Aim of the exercise: Print, exactly and completely, every entry in the data.
===== Material for this exercise =====
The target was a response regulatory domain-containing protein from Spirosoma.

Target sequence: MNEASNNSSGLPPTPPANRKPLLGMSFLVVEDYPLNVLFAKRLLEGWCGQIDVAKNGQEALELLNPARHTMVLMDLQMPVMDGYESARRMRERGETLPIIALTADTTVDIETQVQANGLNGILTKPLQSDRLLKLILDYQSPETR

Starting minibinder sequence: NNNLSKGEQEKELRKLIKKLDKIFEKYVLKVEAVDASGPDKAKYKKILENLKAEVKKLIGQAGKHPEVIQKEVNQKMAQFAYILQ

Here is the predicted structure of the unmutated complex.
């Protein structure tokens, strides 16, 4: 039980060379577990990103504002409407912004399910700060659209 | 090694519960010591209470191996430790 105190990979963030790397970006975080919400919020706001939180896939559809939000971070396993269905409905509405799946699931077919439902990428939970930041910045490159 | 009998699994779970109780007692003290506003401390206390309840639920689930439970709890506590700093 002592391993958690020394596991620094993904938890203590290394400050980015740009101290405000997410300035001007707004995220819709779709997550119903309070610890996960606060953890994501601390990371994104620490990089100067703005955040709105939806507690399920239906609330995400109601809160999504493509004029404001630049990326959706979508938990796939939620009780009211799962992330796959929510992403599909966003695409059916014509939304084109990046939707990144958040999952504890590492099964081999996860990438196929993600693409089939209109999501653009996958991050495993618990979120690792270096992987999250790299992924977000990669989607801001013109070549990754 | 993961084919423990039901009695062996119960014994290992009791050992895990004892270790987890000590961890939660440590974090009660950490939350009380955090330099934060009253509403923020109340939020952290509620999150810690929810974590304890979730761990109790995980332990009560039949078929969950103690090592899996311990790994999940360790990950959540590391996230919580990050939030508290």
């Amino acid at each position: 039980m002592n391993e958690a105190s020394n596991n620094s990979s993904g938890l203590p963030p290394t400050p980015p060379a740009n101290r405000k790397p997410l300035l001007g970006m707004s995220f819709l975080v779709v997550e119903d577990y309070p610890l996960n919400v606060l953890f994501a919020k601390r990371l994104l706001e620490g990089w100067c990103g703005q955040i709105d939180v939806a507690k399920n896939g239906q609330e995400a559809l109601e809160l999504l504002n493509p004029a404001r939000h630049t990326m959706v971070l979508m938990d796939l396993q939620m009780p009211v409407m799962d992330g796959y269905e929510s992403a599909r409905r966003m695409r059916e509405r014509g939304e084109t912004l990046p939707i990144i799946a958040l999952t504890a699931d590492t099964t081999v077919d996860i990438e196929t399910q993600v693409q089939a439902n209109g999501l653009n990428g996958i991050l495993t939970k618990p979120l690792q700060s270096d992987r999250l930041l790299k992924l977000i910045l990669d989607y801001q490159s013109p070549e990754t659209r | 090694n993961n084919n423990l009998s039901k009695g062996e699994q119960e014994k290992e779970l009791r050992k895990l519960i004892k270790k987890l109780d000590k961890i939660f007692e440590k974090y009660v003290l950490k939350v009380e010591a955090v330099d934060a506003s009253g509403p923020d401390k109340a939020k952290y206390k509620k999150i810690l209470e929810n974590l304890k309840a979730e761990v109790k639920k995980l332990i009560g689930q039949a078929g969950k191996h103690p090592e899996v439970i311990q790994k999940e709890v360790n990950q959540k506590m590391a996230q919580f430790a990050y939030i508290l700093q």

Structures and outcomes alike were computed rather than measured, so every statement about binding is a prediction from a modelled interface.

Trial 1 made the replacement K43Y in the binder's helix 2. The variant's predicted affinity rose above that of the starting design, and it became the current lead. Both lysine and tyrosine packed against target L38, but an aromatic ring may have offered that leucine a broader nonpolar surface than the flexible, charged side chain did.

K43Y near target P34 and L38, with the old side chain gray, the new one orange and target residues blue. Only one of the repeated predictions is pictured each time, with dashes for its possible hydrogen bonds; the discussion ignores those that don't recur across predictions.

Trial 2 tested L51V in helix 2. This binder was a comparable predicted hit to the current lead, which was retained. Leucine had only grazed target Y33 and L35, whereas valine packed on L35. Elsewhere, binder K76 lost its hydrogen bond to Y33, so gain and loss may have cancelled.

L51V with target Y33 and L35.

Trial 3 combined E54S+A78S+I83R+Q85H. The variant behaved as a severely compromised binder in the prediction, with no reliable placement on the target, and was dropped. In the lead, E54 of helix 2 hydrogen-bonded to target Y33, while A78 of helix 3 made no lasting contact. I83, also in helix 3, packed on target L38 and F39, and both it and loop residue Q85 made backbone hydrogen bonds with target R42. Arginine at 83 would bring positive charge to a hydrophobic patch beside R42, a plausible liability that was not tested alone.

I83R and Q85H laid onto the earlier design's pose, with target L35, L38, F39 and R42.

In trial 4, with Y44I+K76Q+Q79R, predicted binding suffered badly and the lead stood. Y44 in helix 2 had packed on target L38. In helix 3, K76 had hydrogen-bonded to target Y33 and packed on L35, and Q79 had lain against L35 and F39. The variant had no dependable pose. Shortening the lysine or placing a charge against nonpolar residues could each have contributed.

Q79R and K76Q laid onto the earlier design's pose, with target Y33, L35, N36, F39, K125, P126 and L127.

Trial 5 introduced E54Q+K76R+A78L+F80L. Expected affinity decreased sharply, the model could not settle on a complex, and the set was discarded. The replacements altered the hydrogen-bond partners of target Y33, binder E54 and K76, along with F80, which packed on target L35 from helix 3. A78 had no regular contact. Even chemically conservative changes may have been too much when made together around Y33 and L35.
=====
Your solution:
The target was a response regulatory domain-containing protein from Spirosoma.

Target sequence: MNEASNNSSGLPPTPPANRKPLLGMSFLVVEDYPLNVLFAKRLLEGWCGQIDVAKNGQEALELLNPARHTMVLMDLQMPVMDGYESARRMRERGETLPIIALTADTTVDIETQVQANGLNGILTKPLQSDRLLKLILDYQSPETR

Starting minibinder sequence: NNNLSKGEQEKELRKLIKKLDKIFEKYVLKVEAVDASGPDKAKYKKILENLKAEVKKLIGQAGKHPEVIQKEVNQKMAQFAYILQ

Here is the predicted structure of the unmutated complex.
């Protein structure tokens, strides 16, 4: 039980060379577990990103504002409407912004399910700060659209 | 090694519960010591209470191996430790 105190990979963030790397970006975080919400919020706001939180896939559809939000971070396993269905409905509405799946699931077919439902990428939970930041910045490159 | 009998699994779970109780007692003290506003401390206390309840639920689930439970709890506590700093 002592391993958690020394596991620094993904938890203590290394400050980015740009101290405000997410300035001007707004995220819709779709997550119903309070610890996960606060953890994501601390990371994104620490990089100067703005955040709105939806507690399920239906609330995400109601809160999504493509004029404001630049990326959706979508938990796939939620009780009211799962992330796959929510992403599909966003695409059916014509939304084109990046939707990144958040999952504890590492099964081999996860990438196929993600693409089939209109999501653009996958991050495993618990979120690792270096992987999250790299992924977000990669989607801001013109070549990754 | 993961084919423990039901009695062996119960014994290992009791050992895990004892270790987890000590961890939660440590974090009660950490939350009380955090330099934060009253509403923020109340939020952290509620999150810690929810974590304890979730761990109790995980332990009560039949078929969950103690090592899996311990790994999940360790990950959540590391996230919580990050939030508290």
């Amino acid at each position: 039980m002592n391993e958690a105190s020394n596991n620094s990979s993904g938890l203590p963030p290394t400050p980015p060379a740009n101290r405000k790397p997410l300035l001007g970006m707004s995220f819709l975080v779709v997550e119903d577990y309070p610890l996960n919400v606060l953890f994501a919020k601390r990371l994104l706001e620490g990089w100067c990103g703005q955040i709105d939180v939806a507690k399920n896939g239906q609330e995400a559809l109601e809160l999504l504002n493509p004029a404001r939000h630049t990326m959706v971070l979508m938990d796939l396993q939620m009780p009211v409407m799962d992330g796959y269905e929510s992403a599909r409905r966003m695409r059916e509405r014509g939304e084109t912004l990046p939707i990144i799946a958040l999952t504890a699931d590492t099964t081999v077919d996860i990438e196929t399910q993600v693409q089939a439902n209109g999501l653009n990428g996958i991050l495993t939970k618990p979120l690792q700060s270096d992987r999250l930041l790299k992924l977000i910045l990669d989607y801001q490159s013109p070549e990754t659209r | 090694n993961n084919n423990l009998s039901k009695g062996e699994q119960e014994k290992e779970l009791r050992k895990l519960i004892k270790k987890l109780d000590k961890i939660f007692e440590k974090y009660v003290l950490k939350v009380e010591a955090v330099d934060a506003s009253g509403p923020d401390k109340a939020k952290y206390k509620k999150i810690l209470e929810n974590l304890k309840a979730e761990v109790k639920k995980l332990i009560g689930q039949a078929g969950k191996h103690p090592e899996v439970i311990q790994k999940e709890v360790n990950q959540k506590m590391a996230q919580f430790a990050y939030i508290l700093q």

Structures and outcomes alike were computed rather than measured, so every statement about binding is a prediction from a modelled interface.

Trial 1 made the replacement K43Y in the binder's helix 2. The variant's predicted affinity rose above that of the starting design, and it became the current lead. Both lysine and tyrosine packed against target L38, but an aromatic ring may have offered that leucine a broader nonpolar surface than the flexible, charged side chain did.

K43Y near target P34 and L38, with the old side chain gray, the new one orange and target residues blue. Only one of the repeated predictions is pictured each time, with dashes for its possible hydrogen bonds; the discussion ignores those that don't recur across predictions.

Trial 2 tested L51V in helix 2. This binder was a comparable predicted hit to the current lead, which was retained. Leucine had only grazed target Y33 and L35, whereas valine packed on L35. Elsewhere, binder K76 lost its hydrogen bond to Y33, so gain and loss may have cancelled.

L51V with target Y33 and L35.

Trial 3 combined E54S+A78S+I83R+Q85H. The variant behaved as a severely compromised binder in the prediction, with no reliable placement on the target, and was dropped. In the lead, E54 of helix 2 hydrogen-bonded to target Y33, while A78 of helix 3 made no lasting contact. I83, also in helix 3, packed on target L38 and F39, and both it and loop residue Q85 made backbone hydrogen bonds with target R42. Arginine at 83 would bring positive charge to a hydrophobic patch beside R42, a plausible liability that was not tested alone.

I83R and Q85H laid onto the earlier design's pose, with target L35, L38, F39 and R42.

In trial 4, with Y44I+K76Q+Q79R, predicted binding suffered badly and the lead stood. Y44 in helix 2 had packed on target L38. In helix 3, K76 had hydrogen-bonded to target Y33 and packed on L35, and Q79 had lain against L35 and F39. The variant had no dependable pose. Shortening the lysine or placing a charge against nonpolar residues could each have contributed.

Q79R and K76Q laid onto the earlier design's pose, with target Y33, L35, N36, F39, K125, P126 and L127.

Trial 5 introduced E54Q+K76R+A78L+F80L. Expected affinity decreased sharply, the model could not settle on a complex, and the set was discarded. The replacements altered the hydrogen-bond partners of target Y33, binder E54 and K76, along with F80, which packed on target L35 from helix 3. A78 had no regular contact. Even chemically conservative changes may have been too much when made together around Y33 and L35.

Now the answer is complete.